# ABOUT THIS TASK
Once the line with "At the start, the" is found in the entries below, print it and each following line exactly, stopping after the line with "Glutamine at 31, overlaid"; print nothing else.

----- DATA SHOWN -----

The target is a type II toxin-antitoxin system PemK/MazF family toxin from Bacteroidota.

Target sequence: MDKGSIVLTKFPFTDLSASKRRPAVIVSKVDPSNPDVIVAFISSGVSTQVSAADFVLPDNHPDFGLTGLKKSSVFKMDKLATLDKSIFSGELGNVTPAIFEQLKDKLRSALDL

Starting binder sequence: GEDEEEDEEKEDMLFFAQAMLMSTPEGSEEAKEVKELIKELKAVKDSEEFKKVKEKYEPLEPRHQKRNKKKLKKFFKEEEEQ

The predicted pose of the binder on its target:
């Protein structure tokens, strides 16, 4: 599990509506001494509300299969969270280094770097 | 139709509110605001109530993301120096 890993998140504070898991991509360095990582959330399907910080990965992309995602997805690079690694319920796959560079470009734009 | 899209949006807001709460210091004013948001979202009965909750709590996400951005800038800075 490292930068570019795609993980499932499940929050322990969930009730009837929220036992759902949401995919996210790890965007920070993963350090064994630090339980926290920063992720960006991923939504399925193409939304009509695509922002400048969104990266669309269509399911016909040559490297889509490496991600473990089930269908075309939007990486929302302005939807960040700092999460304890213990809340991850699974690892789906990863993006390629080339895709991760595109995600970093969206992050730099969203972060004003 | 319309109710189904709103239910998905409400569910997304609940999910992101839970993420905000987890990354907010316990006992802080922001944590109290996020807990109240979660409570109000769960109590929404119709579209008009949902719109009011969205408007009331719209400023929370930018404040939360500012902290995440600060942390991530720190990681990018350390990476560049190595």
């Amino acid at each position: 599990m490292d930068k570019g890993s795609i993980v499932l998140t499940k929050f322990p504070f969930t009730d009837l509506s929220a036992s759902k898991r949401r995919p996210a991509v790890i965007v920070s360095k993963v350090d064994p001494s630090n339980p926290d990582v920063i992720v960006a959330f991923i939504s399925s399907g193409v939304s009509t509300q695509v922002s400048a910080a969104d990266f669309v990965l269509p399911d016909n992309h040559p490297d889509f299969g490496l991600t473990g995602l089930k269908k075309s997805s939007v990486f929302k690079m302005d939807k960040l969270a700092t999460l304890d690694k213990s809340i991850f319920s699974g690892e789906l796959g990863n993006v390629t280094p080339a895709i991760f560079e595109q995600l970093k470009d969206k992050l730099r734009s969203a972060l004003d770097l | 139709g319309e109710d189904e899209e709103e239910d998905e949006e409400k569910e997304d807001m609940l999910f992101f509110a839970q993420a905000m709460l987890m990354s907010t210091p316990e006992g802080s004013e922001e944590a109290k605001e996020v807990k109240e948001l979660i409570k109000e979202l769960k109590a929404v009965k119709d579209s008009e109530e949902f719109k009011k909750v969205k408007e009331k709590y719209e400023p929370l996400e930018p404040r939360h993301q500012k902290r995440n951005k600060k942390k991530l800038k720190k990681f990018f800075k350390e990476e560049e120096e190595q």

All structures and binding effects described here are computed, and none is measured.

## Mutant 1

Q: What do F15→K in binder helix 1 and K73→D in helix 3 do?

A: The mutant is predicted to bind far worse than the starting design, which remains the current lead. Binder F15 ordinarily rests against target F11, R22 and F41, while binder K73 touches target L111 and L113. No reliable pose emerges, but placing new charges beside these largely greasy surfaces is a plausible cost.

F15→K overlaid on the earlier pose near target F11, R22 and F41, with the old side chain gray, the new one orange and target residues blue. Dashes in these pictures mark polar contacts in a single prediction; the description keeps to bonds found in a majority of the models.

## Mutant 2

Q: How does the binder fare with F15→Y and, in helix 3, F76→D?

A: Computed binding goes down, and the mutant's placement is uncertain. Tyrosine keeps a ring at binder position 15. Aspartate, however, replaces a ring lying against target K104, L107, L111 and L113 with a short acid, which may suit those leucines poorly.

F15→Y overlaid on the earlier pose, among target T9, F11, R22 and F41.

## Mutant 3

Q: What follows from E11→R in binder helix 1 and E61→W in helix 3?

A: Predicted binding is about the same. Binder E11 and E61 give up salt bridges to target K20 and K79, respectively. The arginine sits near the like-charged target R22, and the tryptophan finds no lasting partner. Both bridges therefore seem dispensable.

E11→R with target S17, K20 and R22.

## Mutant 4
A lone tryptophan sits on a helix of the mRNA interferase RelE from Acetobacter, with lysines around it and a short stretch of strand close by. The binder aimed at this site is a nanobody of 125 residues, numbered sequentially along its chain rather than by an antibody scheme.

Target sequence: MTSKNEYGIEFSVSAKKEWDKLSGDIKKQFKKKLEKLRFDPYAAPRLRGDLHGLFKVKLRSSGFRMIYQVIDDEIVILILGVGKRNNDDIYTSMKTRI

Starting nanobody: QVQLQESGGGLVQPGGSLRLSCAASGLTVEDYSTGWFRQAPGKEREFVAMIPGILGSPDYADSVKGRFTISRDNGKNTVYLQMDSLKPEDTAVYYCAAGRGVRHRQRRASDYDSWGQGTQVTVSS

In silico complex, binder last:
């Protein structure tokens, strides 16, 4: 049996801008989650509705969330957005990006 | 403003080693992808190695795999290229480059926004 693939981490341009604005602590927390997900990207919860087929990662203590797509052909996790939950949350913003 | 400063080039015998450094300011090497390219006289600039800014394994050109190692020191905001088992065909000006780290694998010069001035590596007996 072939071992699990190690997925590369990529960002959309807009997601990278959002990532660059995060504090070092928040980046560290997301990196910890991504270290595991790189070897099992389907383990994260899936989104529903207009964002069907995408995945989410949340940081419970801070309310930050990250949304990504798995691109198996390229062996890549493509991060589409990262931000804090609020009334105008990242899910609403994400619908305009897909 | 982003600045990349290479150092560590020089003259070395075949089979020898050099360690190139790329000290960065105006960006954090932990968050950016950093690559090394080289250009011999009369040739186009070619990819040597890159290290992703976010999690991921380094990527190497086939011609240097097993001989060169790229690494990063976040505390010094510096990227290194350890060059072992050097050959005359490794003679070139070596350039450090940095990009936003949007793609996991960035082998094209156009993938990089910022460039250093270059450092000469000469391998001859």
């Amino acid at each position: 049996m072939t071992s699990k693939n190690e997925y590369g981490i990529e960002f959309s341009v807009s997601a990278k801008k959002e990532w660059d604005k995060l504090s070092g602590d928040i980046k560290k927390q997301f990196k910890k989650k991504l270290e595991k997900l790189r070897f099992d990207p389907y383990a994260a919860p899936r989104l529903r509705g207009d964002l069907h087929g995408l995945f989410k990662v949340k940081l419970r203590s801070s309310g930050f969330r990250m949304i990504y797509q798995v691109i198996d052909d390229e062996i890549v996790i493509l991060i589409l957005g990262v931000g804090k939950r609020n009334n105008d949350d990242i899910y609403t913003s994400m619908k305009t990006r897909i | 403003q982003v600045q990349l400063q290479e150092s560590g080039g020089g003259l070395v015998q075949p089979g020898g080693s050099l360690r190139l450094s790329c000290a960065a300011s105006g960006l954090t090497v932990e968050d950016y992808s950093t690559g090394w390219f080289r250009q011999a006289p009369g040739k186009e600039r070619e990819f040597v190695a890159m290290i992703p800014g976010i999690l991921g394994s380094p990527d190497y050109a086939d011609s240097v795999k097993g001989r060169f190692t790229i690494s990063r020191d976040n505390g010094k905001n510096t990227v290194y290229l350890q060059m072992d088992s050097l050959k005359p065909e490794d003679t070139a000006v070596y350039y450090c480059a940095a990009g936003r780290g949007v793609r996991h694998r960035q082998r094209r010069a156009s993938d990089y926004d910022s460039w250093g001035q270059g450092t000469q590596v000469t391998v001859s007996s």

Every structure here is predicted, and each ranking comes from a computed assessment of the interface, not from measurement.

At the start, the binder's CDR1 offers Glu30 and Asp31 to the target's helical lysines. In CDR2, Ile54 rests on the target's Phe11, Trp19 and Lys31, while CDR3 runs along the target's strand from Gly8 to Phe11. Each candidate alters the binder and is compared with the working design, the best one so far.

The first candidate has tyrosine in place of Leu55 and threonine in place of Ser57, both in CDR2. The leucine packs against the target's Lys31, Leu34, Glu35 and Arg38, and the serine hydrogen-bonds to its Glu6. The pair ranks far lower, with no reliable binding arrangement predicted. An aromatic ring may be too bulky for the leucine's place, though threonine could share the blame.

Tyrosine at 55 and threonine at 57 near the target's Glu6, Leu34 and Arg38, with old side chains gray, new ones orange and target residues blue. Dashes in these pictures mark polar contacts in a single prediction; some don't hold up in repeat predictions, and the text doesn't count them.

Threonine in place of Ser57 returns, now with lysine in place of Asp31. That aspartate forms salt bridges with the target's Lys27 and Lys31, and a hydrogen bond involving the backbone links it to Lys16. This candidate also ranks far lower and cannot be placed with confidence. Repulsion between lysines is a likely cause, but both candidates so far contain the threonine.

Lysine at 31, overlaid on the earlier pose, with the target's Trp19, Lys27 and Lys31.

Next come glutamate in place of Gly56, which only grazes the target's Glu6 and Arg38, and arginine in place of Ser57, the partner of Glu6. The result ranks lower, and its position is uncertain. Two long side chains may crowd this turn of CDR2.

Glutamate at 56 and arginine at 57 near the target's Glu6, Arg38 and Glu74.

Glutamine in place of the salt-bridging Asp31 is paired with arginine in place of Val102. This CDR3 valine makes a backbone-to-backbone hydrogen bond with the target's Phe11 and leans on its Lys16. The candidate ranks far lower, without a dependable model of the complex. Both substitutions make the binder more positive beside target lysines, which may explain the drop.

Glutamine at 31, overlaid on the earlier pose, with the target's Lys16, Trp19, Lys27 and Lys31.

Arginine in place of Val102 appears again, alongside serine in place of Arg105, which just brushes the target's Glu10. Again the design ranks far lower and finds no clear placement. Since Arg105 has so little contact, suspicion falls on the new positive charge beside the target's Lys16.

-----

# FINISHED TASK
At the start, the binder's CDR1 offers Glu30 and Asp31 to the target's helical lysines. In CDR2, Ile54 rests on the target's Phe11, Trp19 and Lys31, while CDR3 runs along the target's strand from Gly8 to Phe11. Each candidate alters the binder and is compared with the working design, the best one so far.

The first candidate has tyrosine in place of Leu55 and threonine in place of Ser57, both in CDR2. The leucine packs against the target's Lys31, Leu34, Glu35 and Arg38, and the serine hydrogen-bonds to its Glu6. The pair ranks far lower, with no reliable binding arrangement predicted. An aromatic ring may be too bulky for the leucine's place, though threonine could share the blame.

Tyrosine at 55 and threonine at 57 near the target's Glu6, Leu34 and Arg38, with old side chains gray, new ones orange and target residues blue. Dashes in these pictures mark polar contacts in a single prediction; some don't hold up in repeat predictions, and the text doesn't count them.

Threonine in place of Ser57 returns, now with lysine in place of Asp31. That aspartate forms salt bridges with the target's Lys27 and Lys31, and a hydrogen bond involving the backbone links it to Lys16. This candidate also ranks far lower and cannot be placed with confidence. Repulsion between lysines is a likely cause, but both candidates so far contain the threonine.

Lysine at 31, overlaid on the earlier pose, with the target's Trp19, Lys27 and Lys31.

Next come glutamate in place of Gly56, which only grazes the target's Glu6 and Arg38, and arginine in place of Ser57, the partner of Glu6. The result ranks lower, and its position is uncertain. Two long side chains may crowd this turn of CDR2.

Glutamate at 56 and arginine at 57 near the target's Glu6, Arg38 and Glu74.

Glutamine in place of the salt-bridging Asp31 is paired with arginine in place of Val102. This CDR3 valine makes a backbone-to-backbone hydrogen bond with the target's Phe11 and leans on its Lys16. The candidate ranks far lower, without a dependable model of the complex. Both substitutions make the binder more positive beside target lysines, which may explain the drop.

Glutamine at 31, overlaid on the earlier pose, with the target's Lys16, Trp19, Lys27 and Lys31.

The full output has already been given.